■ What to produce
Work through the entries below and show every line in which "than" is found.

==*==

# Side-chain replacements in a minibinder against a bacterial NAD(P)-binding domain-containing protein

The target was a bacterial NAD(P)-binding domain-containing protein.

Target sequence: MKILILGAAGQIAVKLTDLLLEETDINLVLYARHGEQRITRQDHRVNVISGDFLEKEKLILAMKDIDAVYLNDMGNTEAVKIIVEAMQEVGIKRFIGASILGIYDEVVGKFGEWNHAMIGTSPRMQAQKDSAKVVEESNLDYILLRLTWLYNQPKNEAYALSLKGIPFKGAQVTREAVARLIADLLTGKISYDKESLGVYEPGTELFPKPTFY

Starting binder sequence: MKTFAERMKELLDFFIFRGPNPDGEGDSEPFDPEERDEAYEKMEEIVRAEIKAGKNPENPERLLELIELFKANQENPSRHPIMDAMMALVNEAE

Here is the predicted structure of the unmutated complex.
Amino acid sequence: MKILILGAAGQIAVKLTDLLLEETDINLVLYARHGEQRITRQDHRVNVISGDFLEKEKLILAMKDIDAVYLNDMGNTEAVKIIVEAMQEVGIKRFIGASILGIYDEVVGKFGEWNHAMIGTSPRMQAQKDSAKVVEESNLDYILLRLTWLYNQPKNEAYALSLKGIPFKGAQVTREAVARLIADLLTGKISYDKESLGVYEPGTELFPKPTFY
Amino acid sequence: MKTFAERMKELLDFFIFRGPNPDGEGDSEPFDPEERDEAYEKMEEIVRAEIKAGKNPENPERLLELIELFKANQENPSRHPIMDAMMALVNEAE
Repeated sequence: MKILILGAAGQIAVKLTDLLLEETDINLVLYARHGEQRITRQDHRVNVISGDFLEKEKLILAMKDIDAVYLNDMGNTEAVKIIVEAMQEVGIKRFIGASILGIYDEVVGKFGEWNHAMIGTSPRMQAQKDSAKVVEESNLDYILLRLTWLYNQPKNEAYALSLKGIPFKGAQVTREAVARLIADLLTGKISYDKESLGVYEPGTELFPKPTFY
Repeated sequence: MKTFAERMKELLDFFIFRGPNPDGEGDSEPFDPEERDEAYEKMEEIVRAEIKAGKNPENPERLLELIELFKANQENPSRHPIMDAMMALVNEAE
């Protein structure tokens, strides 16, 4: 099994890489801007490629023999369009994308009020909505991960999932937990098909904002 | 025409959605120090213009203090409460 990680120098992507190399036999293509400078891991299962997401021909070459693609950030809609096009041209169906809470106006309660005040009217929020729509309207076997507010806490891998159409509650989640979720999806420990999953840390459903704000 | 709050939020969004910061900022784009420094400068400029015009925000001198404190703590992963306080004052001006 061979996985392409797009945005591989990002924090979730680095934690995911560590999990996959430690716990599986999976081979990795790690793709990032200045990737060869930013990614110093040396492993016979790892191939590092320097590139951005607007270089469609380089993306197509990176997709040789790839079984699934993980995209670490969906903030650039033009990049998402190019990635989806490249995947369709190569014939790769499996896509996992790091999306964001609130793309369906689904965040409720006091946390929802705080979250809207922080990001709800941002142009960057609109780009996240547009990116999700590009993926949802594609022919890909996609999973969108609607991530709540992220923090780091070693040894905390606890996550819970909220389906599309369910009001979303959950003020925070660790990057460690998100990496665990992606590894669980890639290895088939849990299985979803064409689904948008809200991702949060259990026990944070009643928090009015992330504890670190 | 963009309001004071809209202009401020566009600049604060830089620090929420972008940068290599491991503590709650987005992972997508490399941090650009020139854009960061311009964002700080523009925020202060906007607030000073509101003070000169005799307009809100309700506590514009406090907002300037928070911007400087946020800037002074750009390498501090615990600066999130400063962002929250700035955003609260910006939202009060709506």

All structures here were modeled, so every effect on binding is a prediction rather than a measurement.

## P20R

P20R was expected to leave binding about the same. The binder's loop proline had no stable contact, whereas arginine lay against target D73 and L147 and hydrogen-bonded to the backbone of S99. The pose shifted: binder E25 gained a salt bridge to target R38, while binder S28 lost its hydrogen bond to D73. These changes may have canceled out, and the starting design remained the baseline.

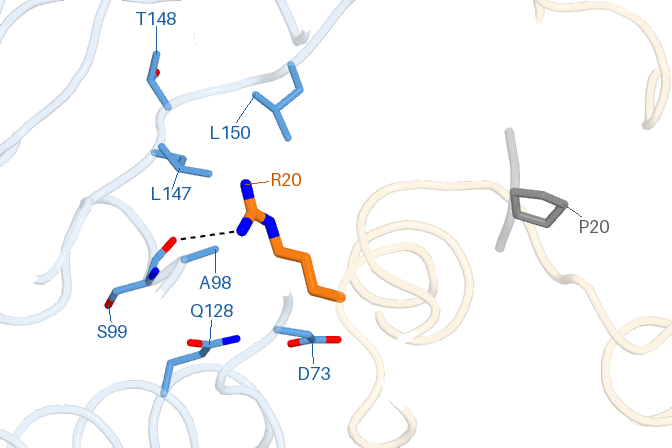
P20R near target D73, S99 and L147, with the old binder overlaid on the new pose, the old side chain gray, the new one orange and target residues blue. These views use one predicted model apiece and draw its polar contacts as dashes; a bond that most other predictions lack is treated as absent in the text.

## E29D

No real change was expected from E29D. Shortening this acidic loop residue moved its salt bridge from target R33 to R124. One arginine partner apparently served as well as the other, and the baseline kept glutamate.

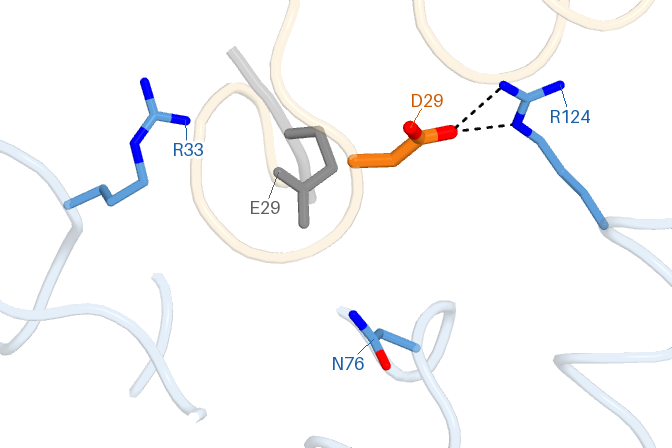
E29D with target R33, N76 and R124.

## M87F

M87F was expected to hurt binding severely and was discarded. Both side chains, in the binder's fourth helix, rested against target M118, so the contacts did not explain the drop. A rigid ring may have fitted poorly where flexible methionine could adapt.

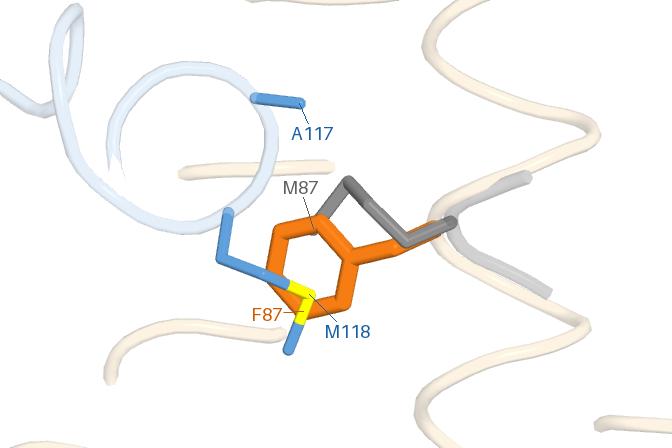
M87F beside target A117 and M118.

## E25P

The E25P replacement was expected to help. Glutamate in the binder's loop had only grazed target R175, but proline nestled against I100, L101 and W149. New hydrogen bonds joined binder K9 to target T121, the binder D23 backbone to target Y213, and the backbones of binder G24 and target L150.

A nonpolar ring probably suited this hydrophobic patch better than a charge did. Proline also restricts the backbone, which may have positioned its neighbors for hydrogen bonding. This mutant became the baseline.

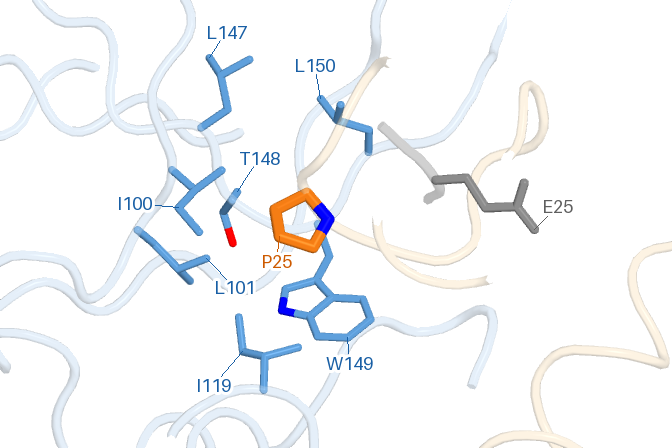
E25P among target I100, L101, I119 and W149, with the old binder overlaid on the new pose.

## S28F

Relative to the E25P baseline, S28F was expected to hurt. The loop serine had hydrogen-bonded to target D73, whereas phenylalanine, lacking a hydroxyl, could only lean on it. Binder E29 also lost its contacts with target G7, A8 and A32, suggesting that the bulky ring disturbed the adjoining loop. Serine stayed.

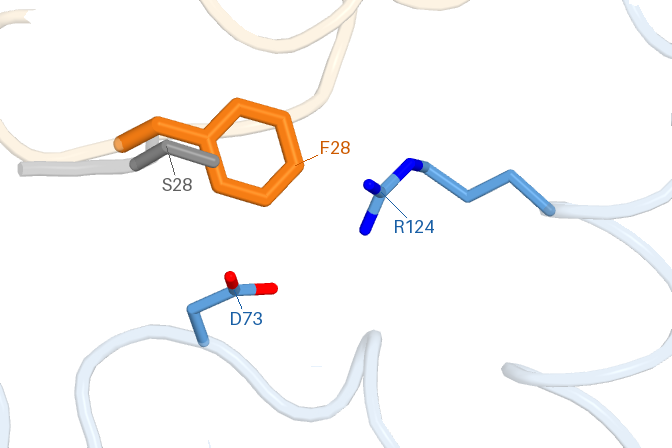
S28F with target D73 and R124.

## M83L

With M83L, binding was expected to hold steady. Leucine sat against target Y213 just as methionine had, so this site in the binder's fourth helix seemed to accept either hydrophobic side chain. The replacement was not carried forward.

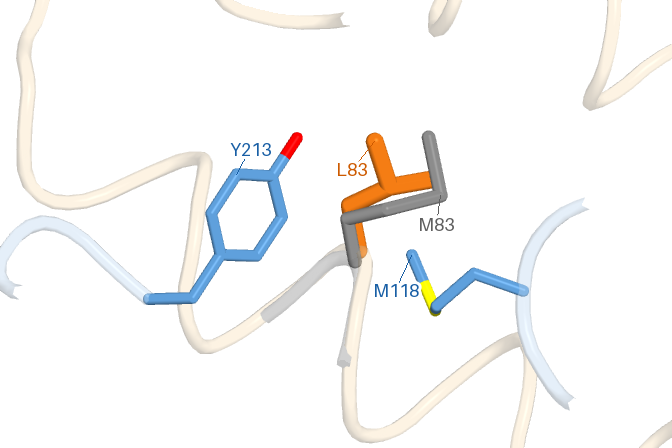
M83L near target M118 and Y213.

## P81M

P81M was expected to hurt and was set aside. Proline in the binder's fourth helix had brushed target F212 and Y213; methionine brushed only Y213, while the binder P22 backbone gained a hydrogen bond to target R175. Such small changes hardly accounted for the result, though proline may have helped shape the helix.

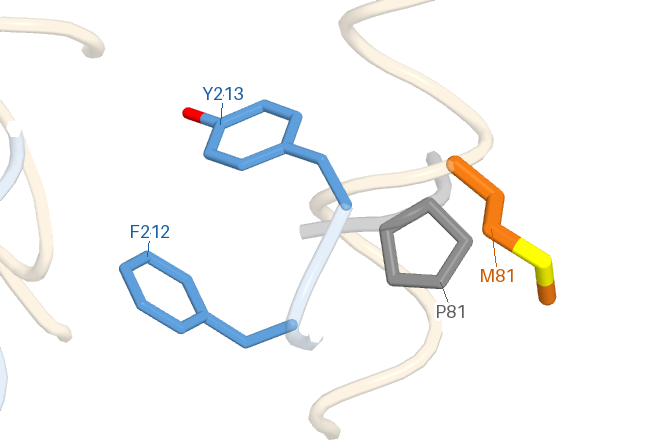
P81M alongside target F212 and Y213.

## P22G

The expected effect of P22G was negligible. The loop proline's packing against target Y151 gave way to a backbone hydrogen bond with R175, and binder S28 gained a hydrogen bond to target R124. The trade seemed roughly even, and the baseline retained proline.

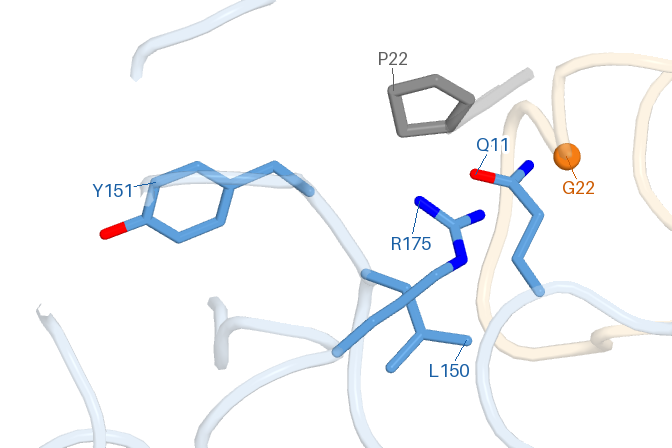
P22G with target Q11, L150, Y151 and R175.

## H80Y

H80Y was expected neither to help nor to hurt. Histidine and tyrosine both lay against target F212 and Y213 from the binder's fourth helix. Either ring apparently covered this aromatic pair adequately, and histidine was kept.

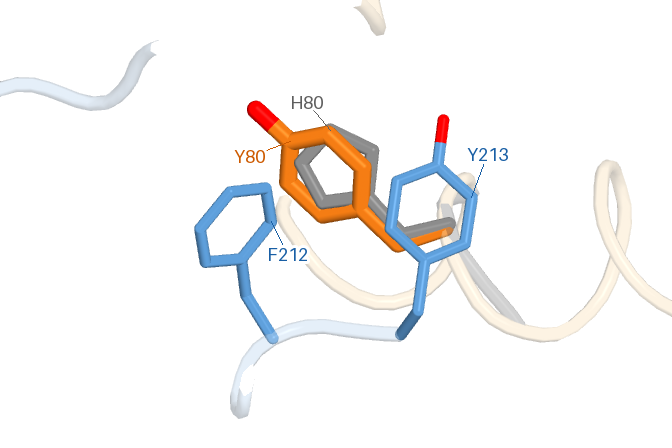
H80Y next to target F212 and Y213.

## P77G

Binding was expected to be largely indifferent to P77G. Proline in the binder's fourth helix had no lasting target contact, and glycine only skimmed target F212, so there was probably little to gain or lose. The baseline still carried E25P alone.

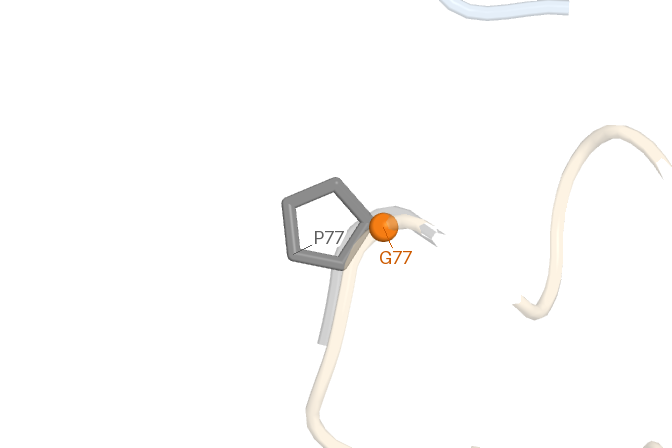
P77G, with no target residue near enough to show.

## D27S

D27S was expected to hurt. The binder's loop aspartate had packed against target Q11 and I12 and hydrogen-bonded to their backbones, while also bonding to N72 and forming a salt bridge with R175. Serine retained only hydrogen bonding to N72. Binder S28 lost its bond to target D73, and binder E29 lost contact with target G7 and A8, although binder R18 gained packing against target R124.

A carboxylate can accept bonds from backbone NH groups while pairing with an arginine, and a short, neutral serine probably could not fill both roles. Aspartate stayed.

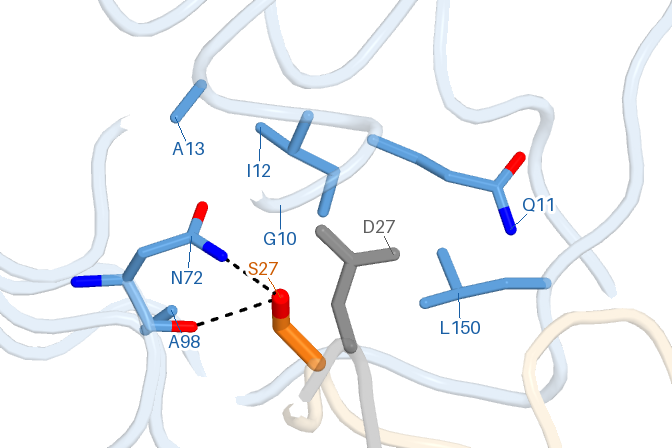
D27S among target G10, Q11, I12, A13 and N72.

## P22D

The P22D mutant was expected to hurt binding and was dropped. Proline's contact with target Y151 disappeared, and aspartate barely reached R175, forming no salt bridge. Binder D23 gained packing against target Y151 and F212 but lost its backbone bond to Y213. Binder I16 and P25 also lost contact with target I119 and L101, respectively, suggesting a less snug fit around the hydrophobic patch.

==*==

■ Result for this task
All structures here were modeled, so every effect on binding is a prediction rather than a measurement.
A nonpolar ring probably suited this hydrophobic patch better than a charge did. Proline also restricts the backbone, which may have positioned its neighbors for hydrogen bonding. This mutant became the baseline.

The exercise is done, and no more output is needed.